碩士 === 國立臺灣大學 === 漁業科學研究所 === 107 === Among the mairne microorganisms, marine-derived fungi are able to produce lots of secondary metabolites with highly structural diversity. The discovery of new natural products from marine-derived fungi has increased dramatically over the last few decades, and some of them revealed great potentials for drug developments. In our preliminary screening, the bioactivities of 343 fungal strains, isolated from marine macroalgae collected from northeast coast of Taiwan, were tested intensively. Of these, the ethyl acetate extract of the fermented broth of Aspergillus sp. NTU967, isolated from a marine green alga Ulva lactuca, was found to exhibit significant antimicrobial activities against Staphylococcus aureus and Cryptococcus neoformans. Therefore, bioassay-guided separations of the active principles from liquid- or solid-state fermentations of Aspergillus sp.
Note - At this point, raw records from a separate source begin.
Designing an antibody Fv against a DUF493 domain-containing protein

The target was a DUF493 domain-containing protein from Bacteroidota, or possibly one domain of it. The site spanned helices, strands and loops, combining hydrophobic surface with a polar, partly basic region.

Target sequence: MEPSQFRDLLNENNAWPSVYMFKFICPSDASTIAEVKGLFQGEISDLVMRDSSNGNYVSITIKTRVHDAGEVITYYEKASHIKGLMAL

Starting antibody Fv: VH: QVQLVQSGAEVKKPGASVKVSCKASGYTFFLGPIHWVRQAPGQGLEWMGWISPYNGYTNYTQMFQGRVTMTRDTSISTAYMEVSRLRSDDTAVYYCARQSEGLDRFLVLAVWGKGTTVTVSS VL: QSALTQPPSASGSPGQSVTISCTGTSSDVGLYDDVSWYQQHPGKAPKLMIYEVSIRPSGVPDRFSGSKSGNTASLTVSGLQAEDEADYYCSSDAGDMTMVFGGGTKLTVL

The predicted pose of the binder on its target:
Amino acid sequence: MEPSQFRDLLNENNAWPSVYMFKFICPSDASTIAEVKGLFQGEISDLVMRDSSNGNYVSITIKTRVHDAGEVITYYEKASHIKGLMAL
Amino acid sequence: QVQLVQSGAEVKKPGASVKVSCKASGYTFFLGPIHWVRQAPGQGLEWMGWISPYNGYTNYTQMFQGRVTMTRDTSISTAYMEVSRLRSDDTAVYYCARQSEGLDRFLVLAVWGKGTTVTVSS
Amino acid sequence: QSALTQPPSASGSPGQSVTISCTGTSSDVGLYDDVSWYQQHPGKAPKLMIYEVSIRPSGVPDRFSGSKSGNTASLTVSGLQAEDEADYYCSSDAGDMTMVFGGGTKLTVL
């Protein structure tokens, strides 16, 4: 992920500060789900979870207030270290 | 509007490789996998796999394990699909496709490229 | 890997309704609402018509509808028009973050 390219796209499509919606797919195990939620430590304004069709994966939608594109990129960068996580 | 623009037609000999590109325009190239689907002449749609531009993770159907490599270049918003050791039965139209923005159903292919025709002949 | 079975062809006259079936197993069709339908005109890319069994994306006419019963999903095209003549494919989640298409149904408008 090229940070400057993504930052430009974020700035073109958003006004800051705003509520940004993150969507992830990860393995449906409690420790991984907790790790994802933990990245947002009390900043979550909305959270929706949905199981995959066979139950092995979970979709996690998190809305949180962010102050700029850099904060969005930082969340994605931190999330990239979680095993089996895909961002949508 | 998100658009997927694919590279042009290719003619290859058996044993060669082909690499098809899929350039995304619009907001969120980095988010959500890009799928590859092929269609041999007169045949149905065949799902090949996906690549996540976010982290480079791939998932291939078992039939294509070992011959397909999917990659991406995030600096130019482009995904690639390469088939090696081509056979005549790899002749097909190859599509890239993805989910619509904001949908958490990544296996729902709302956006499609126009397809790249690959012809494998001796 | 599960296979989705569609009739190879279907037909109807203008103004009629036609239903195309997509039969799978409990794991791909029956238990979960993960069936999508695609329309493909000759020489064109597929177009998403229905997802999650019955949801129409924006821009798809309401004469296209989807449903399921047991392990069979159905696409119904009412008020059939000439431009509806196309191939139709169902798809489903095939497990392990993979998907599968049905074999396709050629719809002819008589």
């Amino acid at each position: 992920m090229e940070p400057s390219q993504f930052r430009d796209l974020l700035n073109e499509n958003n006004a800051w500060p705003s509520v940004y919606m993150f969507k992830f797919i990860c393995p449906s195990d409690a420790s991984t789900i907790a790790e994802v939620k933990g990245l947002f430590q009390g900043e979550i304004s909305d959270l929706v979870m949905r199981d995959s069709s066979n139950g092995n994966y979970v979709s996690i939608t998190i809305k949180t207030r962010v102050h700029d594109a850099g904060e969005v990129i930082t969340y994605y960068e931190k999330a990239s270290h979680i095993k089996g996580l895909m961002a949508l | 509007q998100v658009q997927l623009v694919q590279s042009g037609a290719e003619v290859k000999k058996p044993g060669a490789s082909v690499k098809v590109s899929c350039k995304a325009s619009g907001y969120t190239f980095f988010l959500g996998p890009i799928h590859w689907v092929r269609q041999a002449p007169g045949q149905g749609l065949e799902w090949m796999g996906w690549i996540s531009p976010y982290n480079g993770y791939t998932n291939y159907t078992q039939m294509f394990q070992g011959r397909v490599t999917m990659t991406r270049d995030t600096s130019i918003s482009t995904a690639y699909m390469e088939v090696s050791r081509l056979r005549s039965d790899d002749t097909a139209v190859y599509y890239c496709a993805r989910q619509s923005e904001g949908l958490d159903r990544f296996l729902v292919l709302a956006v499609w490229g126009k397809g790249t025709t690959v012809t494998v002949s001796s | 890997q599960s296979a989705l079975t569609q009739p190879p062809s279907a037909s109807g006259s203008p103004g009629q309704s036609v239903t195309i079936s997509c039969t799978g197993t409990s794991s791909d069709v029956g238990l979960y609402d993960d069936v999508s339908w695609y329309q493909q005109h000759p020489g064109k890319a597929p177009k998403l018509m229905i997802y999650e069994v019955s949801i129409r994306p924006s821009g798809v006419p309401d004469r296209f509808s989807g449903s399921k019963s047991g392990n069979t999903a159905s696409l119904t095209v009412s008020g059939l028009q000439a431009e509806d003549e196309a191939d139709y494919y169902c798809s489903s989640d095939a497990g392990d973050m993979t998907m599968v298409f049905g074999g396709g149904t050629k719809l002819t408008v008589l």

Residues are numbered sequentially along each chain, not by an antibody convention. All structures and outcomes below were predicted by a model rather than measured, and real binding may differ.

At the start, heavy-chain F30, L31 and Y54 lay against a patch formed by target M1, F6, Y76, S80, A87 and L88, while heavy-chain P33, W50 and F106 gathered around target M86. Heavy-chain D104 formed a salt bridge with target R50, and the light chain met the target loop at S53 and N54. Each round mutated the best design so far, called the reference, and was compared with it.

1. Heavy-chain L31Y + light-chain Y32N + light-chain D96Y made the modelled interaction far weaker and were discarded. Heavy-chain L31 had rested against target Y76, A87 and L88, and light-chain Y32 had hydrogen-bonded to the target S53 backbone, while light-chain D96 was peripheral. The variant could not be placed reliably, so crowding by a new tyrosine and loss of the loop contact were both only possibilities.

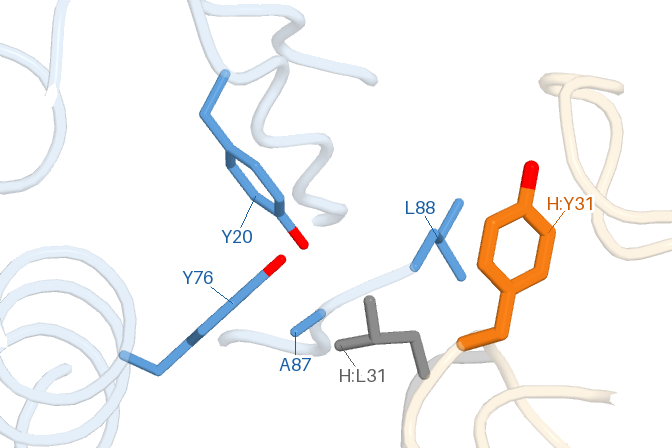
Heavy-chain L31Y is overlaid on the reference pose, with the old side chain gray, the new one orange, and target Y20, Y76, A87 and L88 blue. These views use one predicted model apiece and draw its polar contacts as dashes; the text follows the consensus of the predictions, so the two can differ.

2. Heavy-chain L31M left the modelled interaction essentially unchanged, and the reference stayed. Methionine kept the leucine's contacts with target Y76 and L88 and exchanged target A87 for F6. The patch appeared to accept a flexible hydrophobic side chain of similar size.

NTU967 were carried out, and which have led to isolation and purification of compounds 1 – 13 . Their structures were elucidated by spectroscopic analysis to be eight new aspergilsmins A − H (1 − 7 and 13), together with five previously reported clavatol (8), deoxytryptoquivaline (9), tryptoquivaline (10), quinadoline B (11) and (4-oxo-5,6-dihydro-4H-pyran-3-yl)-acetic acid (12). Aspergilsmins E (5) and F (6) exhibited significant growth inhibition against Staphylococcus aureus with the minimum inhibitory concentration (MIC) of 32 μg/ml. Aspergilsmin C (3) showed cytotoxic activity against prostate cancer cells (PC-3) and hepatocellular carcinoma cells (SK-Hep-1), and the half inhibitory concentrations (IC50) were 7.3 ± 0.3 and 2.7 ± 0.2 μM, respectively. The detailed mechanism of compound 3 against cancer cells remains to be confirmed by further experiments.